For (1) I answered with $(45,291)$ which are of course $12345\pmod{150}$ and $12345\pmod{294}$. For (2) I don't know how to exactly proceed. Is it sufficient to multiplicate the two numbers? For (3) I suppose $f$ is surjective but I don't know how to exactly prove the surjectivity.

Answer 1

For the last part, the kernel is nontrivial because the $\operatorname{lcm}(150,294)=2\cdot3\cdot 5^2\cdot 7^2=7350\not\cong0\pmod{44100}$.

For part $1$, go back and divide correctly and get the residues.

For $2$, you can use the Chinese remainder theorem. You need $x$ such that $\begin{align}x\cong0\pmod 2\\x\cong1\pmod3\\x\cong6\pmod {5^2}\end{align}$ and $x\cong5\pmod{7^2}$.
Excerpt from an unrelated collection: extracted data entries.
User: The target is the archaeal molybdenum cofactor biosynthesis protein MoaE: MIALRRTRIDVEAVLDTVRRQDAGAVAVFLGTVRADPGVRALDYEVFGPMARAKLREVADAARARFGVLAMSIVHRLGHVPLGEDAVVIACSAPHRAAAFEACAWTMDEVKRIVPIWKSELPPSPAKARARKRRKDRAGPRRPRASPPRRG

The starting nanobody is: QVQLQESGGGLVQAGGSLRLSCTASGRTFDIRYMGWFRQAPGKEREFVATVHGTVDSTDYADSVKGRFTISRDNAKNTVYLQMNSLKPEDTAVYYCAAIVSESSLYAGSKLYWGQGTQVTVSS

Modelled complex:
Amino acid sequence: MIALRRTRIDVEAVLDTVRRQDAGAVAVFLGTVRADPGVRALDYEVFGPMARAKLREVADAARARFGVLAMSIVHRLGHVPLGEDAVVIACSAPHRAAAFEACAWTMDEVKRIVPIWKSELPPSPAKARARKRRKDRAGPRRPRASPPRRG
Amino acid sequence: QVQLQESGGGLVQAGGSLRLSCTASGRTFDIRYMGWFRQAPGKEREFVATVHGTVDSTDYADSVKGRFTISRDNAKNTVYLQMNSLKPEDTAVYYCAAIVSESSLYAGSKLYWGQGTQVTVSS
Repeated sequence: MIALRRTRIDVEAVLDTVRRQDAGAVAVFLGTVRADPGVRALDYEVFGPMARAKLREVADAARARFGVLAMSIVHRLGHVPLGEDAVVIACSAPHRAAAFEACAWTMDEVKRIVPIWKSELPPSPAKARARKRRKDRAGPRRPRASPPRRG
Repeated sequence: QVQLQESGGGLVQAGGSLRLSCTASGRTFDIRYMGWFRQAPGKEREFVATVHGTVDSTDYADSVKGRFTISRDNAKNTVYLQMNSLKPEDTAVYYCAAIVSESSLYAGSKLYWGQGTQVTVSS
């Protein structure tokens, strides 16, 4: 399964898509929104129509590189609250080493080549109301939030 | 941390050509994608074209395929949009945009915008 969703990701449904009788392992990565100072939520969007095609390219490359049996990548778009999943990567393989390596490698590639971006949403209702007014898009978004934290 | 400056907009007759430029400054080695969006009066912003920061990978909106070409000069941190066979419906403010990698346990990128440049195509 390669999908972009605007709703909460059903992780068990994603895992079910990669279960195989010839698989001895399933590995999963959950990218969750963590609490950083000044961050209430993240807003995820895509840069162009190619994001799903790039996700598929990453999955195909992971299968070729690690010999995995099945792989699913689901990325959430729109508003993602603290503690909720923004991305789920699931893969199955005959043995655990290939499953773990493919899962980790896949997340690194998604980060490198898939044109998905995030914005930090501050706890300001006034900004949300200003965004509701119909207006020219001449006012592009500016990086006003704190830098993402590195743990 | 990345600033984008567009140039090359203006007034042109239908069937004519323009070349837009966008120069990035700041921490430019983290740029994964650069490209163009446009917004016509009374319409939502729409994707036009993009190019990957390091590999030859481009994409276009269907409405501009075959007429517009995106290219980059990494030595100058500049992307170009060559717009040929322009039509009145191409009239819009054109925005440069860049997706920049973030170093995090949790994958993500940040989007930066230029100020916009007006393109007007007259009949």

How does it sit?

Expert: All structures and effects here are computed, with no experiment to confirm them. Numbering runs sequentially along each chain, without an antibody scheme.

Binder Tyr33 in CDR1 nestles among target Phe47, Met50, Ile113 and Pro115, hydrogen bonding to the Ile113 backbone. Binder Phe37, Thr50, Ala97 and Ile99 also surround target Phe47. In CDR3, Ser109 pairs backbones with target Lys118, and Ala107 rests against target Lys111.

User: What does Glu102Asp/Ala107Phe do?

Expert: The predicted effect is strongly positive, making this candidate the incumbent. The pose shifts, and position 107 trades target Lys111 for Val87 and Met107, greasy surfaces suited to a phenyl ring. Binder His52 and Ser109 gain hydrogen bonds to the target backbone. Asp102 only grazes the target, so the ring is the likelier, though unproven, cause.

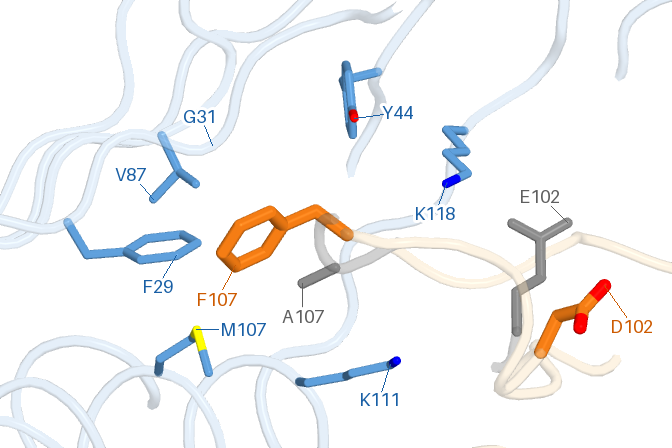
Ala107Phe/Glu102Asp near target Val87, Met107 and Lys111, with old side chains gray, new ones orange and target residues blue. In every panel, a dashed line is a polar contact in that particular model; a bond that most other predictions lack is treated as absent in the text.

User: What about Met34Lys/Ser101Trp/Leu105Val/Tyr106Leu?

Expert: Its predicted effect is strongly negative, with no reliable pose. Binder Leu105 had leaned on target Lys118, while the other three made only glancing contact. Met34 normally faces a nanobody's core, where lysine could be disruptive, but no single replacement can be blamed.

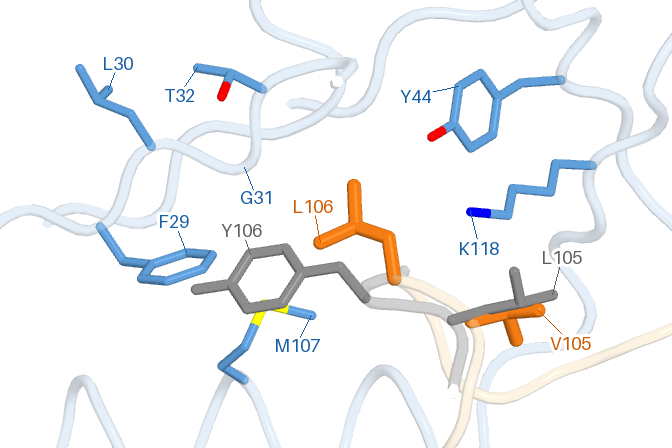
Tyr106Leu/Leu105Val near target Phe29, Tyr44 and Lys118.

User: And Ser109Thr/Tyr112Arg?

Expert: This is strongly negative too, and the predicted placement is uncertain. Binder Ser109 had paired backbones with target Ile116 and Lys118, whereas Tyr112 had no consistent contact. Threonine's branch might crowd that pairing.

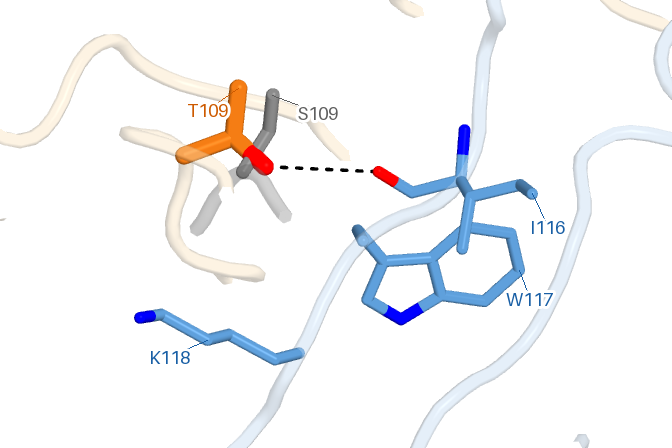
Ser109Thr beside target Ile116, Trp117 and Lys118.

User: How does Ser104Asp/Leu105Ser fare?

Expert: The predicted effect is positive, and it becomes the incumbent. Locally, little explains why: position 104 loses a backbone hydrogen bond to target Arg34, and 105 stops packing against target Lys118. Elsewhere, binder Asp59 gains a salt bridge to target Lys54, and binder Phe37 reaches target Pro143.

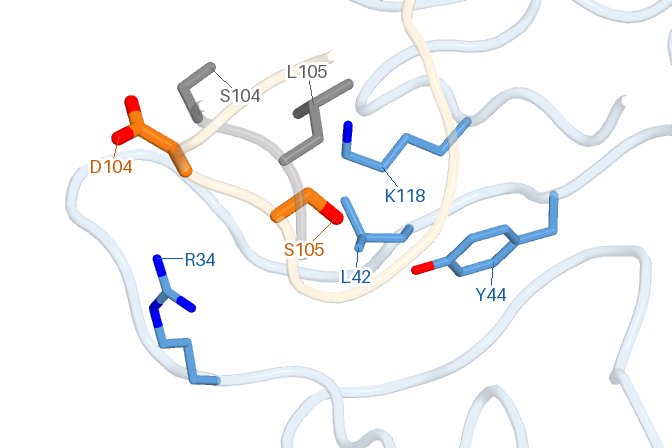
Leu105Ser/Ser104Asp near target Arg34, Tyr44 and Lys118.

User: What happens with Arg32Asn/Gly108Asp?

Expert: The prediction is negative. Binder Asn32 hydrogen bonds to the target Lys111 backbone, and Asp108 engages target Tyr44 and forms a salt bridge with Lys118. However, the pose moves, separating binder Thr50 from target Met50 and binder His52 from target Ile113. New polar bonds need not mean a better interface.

I get $-44\cong44056\pmod{44100}$.

Answer 2

Hint for (2), note $\ 106\equiv \color{#c00}{-44}\pmod{150}\ $ and $\ 250\equiv \color{#c00}{-44}\pmod{294}$ so it is equivalent to find a preimage of $(-44,-44),\ $ which is obvious (this is essentially CCRT = Constant-case of CRT = Chinese Remainder Theorem).

Remark $ $ Generally if $\,x\equiv a_i\pmod {m_i}$ and $\,\color{#c00}{a_i - m_i = c}\,$ is constant (independent of $i),\,$ the system reduces to a simple constant case of CRT $\,\ x\equiv \color{#c00}{a_i \equiv m_i+c} \equiv c\pmod {m_i}.\,$ Therefore $$ x\equiv c\!\!\!\pmod {m_i}\iff m_i\mid x\!-\!c\iff {\rm lcm}\{m_i\}\mid x\!-\!c\iff x\equiv c\!\!\pmod{{\rm lcm}\{m_i\}}$$

Above is the special case $\, 106-150 = \color{#c00}{-44} = 250-294$

Of course we can also try adding/subtracting other small multiples of the modulus to search for the solution before diving head-first into the general CRT algorithm.